According to the United Nations, only 24 of 193 countries had submitted updated National Determined Contributions — their outlined plans to meet specific climate goals — at the start of COP27. The four official primary objectives for this year’s convention were mitigation, adaptation, finance, and collaboration. 




They also talked a lot about loss and damage in relation to developing countries.

“I have noticed that there are a lot of the less-developed and underdeveloped countries that are being very vocal here for good reason,” Francis said. “They want to develop and, you know, they’re scared about the impacts of climate change on their lives and their survival.”

She said that the role of wealthy countries in mitigating the negative effects of climate change was much discussed.
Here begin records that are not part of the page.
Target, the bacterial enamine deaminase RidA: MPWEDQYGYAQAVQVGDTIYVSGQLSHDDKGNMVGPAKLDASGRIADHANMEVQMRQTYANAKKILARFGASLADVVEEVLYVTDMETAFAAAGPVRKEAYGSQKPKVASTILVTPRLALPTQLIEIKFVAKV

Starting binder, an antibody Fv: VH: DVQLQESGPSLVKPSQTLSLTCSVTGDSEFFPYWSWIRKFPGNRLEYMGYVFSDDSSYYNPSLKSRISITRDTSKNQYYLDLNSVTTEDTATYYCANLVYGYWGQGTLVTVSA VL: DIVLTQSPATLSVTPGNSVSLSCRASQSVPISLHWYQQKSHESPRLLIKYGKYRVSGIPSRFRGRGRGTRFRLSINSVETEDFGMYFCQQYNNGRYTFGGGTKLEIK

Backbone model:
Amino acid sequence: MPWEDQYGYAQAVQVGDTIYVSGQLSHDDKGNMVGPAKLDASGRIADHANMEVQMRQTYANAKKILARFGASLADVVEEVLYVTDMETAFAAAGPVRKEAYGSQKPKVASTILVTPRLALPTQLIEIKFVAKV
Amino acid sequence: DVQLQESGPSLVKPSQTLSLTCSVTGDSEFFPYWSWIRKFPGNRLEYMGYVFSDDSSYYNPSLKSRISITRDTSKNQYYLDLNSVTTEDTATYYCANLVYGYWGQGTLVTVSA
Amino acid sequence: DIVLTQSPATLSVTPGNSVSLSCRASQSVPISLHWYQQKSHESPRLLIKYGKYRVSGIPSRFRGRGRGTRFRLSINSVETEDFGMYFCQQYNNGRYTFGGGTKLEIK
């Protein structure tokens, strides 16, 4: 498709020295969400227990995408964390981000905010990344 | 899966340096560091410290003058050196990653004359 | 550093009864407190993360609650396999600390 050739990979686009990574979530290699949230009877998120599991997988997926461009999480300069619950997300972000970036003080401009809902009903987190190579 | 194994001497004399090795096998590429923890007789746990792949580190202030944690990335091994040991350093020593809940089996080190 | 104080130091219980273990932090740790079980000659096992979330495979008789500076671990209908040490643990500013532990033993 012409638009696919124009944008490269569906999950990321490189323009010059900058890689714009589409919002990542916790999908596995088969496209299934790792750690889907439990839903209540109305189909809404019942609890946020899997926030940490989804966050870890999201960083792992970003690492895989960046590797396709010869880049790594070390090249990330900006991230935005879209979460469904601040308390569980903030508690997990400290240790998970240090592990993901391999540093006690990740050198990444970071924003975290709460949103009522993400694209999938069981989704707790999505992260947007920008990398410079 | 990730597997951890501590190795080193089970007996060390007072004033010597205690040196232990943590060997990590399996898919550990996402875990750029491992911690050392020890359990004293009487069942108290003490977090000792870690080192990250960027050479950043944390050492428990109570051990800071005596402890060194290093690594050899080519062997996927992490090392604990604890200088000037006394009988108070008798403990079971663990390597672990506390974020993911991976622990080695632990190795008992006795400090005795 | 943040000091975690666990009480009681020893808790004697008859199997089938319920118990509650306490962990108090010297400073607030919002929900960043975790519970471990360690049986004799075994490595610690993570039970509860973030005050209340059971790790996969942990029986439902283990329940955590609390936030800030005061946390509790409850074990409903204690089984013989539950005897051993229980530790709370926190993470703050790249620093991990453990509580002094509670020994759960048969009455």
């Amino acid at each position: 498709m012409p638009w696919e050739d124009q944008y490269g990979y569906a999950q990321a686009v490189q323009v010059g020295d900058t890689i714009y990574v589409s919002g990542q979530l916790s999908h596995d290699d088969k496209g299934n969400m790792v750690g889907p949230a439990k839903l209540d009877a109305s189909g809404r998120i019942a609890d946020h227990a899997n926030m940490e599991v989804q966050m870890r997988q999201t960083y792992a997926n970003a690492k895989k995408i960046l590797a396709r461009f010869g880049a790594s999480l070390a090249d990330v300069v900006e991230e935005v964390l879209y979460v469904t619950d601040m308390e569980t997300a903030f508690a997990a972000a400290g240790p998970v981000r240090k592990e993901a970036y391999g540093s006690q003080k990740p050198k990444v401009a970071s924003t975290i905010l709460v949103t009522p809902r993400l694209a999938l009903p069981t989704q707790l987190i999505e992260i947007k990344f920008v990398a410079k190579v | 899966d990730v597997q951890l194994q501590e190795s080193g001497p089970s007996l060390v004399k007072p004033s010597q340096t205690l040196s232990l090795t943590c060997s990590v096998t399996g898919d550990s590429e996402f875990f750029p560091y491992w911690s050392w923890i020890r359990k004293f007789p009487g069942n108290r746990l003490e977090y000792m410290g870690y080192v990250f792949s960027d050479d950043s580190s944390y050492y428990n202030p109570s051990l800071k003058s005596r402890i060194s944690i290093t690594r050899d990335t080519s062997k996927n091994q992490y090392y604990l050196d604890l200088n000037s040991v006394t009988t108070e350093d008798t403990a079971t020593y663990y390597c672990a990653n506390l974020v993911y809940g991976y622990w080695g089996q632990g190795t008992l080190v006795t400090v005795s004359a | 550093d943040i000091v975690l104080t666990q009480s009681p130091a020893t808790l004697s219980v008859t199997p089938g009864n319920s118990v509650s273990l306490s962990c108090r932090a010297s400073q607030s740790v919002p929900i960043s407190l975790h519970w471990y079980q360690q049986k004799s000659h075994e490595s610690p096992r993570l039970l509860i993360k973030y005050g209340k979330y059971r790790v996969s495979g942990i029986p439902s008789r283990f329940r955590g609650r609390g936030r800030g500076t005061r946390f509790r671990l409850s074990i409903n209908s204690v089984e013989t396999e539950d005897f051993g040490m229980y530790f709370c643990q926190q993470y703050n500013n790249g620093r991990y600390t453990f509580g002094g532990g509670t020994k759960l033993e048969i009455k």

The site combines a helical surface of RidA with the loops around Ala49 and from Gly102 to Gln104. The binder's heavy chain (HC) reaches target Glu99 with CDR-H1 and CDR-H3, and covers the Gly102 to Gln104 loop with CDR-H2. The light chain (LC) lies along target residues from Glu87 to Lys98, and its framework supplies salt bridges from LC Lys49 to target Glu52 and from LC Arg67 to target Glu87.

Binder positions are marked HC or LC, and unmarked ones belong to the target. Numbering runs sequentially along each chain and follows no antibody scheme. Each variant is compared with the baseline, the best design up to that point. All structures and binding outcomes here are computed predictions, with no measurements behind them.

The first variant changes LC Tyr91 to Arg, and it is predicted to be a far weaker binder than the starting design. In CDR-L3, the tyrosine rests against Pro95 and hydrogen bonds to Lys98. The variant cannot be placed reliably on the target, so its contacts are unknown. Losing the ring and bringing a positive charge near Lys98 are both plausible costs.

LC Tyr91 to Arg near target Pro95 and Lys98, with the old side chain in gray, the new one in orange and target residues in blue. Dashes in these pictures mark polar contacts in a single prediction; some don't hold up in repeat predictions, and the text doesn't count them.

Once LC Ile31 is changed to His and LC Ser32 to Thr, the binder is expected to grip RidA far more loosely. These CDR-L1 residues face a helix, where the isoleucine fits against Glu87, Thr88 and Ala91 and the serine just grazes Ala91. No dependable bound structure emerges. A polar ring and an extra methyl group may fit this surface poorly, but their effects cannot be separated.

Aspen is like a micro study of this concept, with concentrated wealth and fossil-fuel burning activities prevalent in a relatively small area. She said Aspen has the opportunity to effect change because of that position.

“I think that there is a role to be played by philanthropists in wealthy countries in wealthy communities, and people looking to invest (in climate change mitigation) because that could create a lot more momentum and change, faster than what politicians and legislators can do.”

The rewards of investment in climate change mitigation played out on stage with Francis at the Global Warming Mitigation Project press conference on Nov. 8. Jennifer Holgrem — CEO of LanzaTech, a carbon recycling company and a 2018 Keeling Curve Prize laureate — discussed her work with Francis. 

“One of them is LanzaTech,” Francis said, “and they’ve just been announced as a finalist for the Earth Shot prize. And Jennifer from LanzaTech talked about how wonderful it was for the Keeling Curve Prize to recognize and promote the work they were doing.”

Heading back after the convention, she said she is looking forward to continuing her work in climate change mitigation and financially supporting innovators in the field. 

“The responsible thing to do is to take care of the future. And, one of the ways to do it is to not necessarily give to The Global Warming Mitigation Project, but to learn about where they can best invest,” Francis said.